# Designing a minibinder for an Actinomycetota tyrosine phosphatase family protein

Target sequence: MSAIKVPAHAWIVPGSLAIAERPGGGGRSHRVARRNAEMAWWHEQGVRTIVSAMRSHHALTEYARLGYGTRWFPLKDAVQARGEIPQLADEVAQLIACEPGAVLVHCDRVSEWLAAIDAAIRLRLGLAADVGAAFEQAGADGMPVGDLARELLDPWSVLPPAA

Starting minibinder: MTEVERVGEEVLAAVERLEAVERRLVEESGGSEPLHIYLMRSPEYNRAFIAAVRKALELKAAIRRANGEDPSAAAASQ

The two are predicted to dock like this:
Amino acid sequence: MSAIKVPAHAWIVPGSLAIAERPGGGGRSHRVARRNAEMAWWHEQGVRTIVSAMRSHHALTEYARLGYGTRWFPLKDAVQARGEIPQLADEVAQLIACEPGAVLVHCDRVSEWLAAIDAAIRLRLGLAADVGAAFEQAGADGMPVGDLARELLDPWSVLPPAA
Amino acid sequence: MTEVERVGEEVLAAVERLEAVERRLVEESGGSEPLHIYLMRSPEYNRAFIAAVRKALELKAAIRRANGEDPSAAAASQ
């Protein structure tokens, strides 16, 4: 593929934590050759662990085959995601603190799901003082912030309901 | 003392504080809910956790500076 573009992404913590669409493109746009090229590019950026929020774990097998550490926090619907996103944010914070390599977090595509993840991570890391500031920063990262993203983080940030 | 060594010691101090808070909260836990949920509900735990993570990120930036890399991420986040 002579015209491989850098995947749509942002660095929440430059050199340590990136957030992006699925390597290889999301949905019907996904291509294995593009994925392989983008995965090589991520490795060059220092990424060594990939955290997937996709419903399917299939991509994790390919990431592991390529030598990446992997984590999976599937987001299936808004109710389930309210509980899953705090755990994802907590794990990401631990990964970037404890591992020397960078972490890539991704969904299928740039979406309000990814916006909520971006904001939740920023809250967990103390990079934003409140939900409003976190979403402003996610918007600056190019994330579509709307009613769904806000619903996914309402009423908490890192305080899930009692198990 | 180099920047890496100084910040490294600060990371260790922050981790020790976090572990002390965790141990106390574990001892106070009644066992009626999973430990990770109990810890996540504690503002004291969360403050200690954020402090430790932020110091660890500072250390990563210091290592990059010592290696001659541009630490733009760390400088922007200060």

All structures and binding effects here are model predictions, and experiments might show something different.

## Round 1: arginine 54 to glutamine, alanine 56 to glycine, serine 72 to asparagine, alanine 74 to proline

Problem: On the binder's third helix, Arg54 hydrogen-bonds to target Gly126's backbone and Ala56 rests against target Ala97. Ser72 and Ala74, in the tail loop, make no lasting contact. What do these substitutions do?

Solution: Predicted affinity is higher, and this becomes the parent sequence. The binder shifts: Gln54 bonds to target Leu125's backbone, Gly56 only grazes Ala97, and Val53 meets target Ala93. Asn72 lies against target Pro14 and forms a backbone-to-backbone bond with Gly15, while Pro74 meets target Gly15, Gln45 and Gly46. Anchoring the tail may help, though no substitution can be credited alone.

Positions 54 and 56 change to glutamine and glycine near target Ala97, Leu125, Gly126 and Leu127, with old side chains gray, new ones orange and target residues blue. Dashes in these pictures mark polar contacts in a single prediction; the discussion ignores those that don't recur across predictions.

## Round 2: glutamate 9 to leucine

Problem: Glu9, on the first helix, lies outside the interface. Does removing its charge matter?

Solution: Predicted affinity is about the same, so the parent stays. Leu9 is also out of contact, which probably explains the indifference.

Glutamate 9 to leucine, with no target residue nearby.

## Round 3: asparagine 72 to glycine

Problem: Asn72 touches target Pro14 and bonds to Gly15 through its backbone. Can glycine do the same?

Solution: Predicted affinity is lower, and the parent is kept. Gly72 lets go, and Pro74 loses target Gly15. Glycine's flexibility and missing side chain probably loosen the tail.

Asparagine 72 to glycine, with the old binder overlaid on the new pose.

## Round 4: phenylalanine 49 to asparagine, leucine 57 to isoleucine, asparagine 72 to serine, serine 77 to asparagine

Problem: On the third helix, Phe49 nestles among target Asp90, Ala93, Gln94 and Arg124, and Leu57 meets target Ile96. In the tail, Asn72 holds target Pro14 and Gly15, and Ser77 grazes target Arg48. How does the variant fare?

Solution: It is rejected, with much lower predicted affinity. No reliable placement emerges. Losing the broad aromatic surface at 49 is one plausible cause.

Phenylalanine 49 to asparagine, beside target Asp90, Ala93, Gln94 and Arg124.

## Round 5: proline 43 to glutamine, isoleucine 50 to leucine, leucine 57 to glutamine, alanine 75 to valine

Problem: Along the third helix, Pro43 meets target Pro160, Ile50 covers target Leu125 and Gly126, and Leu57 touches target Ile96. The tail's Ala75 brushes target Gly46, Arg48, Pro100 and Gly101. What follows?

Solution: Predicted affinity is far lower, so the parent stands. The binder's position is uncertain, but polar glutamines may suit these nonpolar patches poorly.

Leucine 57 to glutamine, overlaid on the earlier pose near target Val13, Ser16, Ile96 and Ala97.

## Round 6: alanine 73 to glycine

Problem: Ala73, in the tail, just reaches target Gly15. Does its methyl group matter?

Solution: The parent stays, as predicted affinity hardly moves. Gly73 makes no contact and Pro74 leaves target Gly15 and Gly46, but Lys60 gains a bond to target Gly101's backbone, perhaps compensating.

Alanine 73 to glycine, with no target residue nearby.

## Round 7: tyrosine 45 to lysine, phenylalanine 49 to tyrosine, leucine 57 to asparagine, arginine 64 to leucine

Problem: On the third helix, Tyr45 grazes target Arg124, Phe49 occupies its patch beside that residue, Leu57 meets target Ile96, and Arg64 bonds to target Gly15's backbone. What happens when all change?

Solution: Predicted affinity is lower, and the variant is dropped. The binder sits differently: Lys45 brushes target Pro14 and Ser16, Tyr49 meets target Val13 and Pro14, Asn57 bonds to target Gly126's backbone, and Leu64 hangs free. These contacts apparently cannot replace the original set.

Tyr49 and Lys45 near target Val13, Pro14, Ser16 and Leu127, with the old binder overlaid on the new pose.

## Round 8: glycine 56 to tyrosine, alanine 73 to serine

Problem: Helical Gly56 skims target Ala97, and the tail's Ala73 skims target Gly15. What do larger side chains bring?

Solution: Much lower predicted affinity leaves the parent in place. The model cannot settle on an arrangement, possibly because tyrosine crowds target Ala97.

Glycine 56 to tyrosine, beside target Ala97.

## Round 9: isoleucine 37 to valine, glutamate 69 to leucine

+++

_Your assignment_:
Read through the entries above, and wherever a line holds the string "MTEVERVGEEVLAAVERLEAVERRLVEESGGSEPLHIYLMRSPEYNRAFIAAVRKALELKAAIRRANGEDPSAAAASQ", copy it.

_Task answer_:
Starting minibinder: MTEVERVGEEVLAAVERLEAVERRLVEESGGSEPLHIYLMRSPEYNRAFIAAVRKALELKAAIRRANGEDPSAAAASQ
Amino acid sequence: MTEVERVGEEVLAAVERLEAVERRLVEESGGSEPLHIYLMRSPEYNRAFIAAVRKALELKAAIRRANGEDPSAAAASQ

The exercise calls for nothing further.